Parag Jain played a decisive role in intelligence gathering during Operation Sindoor.
NEW DELHI: Parag Jain, an Indian Police Service (IPS) officer from the 1989 batch of the Punjab cadre, has been appointed as the new chief of the Research and Analysis Wing (R&AW), India’s external intelligence agency, with effect from 1 July 2025, for a fixed tenure of two years. His appointment, a much-anticipated decision, was cleared by the Appointments Committee of the Cabinet on 26 June. He will take over from incumbent R&AW Secretary, Ravi Sinha, whose term concludes on 30 June.
Jain, currently the seniormost officer in the organisation after Sinha, will be the 25th head of R&AW since its inception in 1968, marking a leadership continuity in the agency’s 57-year history.
He is currently serving as the head of the Aviation Research Centre (ARC), air surveillance division of R&AW, where he played a decisive role in intelligence gathering during Operation Sindoor following the April 2025 Pahalgam terror attack.
Interestingly, in December 2010, Sanjeev Tripathi, a 1972-batch IPS officer, who was heading the ARC at the time, was appointed the R&AW chief.
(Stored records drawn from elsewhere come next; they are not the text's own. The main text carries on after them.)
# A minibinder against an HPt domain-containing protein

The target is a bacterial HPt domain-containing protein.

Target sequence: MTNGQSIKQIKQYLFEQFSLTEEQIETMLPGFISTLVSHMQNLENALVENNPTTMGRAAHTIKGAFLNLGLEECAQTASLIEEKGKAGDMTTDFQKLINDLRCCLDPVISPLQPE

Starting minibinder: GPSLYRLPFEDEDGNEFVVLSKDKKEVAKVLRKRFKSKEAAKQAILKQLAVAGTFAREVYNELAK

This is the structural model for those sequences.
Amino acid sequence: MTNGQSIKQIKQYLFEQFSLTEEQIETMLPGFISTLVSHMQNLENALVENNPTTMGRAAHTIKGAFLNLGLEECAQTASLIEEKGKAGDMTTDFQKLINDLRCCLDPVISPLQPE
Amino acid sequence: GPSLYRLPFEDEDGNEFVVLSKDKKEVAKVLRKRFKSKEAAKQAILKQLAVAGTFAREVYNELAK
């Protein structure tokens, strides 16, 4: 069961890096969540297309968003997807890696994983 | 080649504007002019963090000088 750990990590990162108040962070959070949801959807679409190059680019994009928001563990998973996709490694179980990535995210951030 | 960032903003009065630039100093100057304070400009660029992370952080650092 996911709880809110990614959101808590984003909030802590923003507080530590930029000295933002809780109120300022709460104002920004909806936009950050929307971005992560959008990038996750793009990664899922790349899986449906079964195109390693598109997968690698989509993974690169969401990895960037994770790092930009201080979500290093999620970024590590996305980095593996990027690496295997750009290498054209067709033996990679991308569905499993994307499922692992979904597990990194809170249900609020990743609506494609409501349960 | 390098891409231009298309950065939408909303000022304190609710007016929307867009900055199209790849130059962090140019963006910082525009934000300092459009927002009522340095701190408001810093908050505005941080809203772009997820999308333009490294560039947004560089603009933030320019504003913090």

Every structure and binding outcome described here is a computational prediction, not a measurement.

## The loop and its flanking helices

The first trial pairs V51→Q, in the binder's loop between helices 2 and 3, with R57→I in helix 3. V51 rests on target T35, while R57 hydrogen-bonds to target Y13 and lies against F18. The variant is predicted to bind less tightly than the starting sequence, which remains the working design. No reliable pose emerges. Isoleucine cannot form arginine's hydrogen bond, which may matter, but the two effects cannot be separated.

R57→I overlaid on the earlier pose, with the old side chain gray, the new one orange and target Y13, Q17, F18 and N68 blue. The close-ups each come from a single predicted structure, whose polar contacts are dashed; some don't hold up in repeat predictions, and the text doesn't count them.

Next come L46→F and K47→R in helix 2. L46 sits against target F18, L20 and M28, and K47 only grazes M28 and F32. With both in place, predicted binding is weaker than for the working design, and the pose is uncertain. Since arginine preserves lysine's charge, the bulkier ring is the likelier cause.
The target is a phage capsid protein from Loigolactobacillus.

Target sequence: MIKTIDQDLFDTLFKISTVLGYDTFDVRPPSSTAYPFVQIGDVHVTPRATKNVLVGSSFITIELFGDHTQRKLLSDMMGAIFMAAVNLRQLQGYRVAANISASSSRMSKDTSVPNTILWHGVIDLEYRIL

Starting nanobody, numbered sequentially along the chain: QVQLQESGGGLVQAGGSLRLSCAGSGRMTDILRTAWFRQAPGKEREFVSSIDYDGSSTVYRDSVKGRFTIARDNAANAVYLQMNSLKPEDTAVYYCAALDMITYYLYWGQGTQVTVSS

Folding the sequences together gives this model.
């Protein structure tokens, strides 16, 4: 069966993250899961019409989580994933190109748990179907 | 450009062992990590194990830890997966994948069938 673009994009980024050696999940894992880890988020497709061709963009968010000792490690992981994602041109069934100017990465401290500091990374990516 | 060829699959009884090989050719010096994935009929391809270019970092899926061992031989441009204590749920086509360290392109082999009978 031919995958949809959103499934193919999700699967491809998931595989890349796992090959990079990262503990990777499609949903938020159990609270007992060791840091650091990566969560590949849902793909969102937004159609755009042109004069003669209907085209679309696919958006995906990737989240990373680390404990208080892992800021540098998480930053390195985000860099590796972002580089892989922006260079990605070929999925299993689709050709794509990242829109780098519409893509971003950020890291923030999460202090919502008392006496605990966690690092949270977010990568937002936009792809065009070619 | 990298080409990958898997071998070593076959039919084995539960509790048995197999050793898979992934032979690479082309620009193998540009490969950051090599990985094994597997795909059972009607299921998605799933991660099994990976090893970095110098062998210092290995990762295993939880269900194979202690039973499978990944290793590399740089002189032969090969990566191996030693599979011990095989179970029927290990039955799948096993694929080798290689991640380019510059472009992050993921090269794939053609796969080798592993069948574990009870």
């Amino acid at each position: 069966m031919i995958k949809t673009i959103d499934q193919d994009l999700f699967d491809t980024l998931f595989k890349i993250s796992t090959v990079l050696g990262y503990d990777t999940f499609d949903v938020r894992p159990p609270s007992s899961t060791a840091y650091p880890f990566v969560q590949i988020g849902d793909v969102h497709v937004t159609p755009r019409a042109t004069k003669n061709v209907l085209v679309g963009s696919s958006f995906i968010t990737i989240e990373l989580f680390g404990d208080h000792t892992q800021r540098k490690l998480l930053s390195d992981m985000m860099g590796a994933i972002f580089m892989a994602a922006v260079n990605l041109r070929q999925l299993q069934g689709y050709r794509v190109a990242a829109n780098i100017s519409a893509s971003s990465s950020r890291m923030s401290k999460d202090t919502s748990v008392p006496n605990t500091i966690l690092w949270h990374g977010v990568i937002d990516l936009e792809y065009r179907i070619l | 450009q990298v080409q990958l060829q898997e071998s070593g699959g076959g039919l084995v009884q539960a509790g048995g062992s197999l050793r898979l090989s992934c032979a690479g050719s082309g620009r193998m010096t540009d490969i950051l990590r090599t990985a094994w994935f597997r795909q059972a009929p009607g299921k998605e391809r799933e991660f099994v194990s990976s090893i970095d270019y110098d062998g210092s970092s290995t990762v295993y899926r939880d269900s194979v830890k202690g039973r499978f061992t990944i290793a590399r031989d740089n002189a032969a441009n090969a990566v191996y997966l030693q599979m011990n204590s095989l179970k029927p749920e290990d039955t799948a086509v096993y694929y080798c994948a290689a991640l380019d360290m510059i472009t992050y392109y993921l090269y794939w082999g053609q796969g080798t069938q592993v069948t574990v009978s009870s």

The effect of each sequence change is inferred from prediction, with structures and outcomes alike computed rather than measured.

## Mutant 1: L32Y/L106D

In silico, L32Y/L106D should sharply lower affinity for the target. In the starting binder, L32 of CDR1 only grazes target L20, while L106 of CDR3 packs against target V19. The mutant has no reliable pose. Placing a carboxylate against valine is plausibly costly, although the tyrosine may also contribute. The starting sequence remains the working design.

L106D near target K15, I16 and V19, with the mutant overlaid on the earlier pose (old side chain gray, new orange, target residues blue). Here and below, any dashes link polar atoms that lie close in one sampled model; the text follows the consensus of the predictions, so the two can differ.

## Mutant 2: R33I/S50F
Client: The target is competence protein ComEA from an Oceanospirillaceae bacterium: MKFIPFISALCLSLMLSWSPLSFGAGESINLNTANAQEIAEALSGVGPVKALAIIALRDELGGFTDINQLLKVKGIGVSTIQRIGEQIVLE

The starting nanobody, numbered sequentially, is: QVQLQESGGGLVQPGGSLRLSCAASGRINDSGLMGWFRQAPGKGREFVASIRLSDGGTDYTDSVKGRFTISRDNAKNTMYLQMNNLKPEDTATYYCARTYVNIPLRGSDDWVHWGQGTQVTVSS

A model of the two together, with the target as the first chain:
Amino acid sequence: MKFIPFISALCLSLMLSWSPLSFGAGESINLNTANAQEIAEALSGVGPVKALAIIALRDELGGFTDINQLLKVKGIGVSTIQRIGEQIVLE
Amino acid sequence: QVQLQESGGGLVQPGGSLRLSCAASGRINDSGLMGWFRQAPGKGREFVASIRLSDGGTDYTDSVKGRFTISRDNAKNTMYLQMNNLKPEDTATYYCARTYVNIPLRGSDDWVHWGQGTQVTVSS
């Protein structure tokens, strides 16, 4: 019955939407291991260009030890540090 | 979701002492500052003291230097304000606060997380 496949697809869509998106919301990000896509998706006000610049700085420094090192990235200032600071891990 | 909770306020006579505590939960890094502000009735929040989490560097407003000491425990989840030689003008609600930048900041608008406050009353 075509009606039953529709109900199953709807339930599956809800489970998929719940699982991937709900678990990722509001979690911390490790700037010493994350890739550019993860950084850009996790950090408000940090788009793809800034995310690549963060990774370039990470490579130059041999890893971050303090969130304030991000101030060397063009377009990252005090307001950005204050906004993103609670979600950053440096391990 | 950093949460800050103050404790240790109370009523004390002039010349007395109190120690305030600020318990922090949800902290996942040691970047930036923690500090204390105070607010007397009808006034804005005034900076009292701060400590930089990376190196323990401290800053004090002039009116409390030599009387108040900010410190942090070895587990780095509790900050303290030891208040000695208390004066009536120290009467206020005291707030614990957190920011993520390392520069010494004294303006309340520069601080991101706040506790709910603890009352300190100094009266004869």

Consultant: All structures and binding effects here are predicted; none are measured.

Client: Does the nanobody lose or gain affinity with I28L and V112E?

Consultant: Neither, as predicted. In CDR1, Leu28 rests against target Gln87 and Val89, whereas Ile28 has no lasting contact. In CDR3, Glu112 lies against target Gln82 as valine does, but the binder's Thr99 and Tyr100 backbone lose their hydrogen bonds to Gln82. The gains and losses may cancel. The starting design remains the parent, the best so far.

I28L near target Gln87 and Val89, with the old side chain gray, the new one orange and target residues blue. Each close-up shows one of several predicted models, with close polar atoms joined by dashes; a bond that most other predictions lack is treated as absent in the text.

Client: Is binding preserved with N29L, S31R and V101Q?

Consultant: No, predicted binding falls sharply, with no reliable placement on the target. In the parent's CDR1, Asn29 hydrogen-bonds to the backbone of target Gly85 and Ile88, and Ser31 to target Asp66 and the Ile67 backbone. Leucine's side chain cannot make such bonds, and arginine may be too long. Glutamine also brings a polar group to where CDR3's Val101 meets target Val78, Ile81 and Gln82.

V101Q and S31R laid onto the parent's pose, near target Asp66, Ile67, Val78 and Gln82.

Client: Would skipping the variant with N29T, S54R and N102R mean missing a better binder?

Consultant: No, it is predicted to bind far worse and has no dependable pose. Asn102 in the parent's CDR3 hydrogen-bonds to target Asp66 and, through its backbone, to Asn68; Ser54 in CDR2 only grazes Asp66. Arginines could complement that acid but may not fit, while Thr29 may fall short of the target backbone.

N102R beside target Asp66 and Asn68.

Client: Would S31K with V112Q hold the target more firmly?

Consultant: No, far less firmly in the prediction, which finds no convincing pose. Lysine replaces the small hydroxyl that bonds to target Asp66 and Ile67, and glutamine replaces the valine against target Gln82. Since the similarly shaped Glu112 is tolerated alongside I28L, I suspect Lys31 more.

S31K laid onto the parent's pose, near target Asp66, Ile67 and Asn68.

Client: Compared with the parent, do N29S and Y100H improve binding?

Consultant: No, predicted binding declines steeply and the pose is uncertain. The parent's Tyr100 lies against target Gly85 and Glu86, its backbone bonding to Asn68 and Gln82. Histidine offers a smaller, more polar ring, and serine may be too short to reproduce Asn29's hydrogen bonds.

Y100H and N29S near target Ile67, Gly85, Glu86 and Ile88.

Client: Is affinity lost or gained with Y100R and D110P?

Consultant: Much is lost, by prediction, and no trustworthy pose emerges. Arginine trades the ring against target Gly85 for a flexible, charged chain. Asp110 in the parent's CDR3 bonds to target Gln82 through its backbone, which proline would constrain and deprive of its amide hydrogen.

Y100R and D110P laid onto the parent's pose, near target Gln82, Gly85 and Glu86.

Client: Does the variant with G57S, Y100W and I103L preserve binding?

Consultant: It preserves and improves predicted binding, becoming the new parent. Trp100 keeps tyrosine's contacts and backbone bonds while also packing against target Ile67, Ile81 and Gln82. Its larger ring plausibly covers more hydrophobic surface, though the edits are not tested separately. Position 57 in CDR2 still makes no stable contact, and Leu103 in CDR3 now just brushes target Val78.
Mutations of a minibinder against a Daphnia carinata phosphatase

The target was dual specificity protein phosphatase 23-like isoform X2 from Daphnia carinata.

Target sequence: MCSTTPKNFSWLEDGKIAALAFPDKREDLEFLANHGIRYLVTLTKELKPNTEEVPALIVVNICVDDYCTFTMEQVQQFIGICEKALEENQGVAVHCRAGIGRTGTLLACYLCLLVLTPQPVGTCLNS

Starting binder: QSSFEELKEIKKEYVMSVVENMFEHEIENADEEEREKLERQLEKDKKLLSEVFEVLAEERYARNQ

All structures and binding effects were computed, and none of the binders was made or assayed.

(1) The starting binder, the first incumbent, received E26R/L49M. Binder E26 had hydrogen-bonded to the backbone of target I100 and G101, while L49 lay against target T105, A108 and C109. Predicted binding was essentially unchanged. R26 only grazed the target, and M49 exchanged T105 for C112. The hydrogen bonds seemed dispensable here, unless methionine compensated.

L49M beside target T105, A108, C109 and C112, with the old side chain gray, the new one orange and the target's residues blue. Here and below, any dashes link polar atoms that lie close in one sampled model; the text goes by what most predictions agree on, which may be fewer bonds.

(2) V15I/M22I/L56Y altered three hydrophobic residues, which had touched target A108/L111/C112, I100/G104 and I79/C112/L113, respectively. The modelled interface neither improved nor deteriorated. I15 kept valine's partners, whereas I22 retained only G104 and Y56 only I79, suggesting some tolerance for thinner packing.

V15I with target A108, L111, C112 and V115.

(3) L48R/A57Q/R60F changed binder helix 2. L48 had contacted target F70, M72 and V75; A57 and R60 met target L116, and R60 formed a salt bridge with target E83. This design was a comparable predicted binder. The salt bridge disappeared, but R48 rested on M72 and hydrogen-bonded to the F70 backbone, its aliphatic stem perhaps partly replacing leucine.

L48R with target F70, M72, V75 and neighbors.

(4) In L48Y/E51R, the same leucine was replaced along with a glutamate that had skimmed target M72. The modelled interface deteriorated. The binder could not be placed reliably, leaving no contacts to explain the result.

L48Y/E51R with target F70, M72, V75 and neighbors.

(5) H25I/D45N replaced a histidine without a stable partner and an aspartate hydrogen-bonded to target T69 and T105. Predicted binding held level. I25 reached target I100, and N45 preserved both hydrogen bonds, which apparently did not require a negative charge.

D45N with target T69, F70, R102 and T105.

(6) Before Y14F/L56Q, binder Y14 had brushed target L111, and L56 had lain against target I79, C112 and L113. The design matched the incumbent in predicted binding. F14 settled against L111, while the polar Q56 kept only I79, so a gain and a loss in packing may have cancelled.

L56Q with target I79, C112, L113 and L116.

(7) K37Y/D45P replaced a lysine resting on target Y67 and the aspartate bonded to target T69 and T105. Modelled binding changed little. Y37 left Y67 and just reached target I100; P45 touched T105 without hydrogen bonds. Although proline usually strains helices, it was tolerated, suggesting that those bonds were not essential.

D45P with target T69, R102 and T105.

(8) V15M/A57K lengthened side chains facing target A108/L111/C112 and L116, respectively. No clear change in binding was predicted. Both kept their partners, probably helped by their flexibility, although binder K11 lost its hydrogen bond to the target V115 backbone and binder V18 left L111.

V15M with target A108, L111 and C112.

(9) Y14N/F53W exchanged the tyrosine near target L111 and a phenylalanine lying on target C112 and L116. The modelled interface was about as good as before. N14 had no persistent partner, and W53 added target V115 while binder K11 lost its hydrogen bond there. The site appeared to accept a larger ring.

Jain’s elevation marks the culmination of a 15-year embedded tenure in India’s shadow intelligence architecture. Officially listed as on deputation to the Cabinet Secretariat since July 2010, Jain has held key operational and supervisory roles within R&AW, both in headquarters and in sensitive overseas missions.
After joining the Cabinet Secretariat, he rose through senior intelligence ranks, serving as Joint Director, Additional Secretary, and eventually Special Secretary in R&AW. He was granted a rare four-year extension in 2014, an indication of his growing strategic value within India’s external intelligence ecosystem. In July 2022, he was empanelled for holding Director General-equivalent posts at the Centre—another indication of his standing in the national security establishment.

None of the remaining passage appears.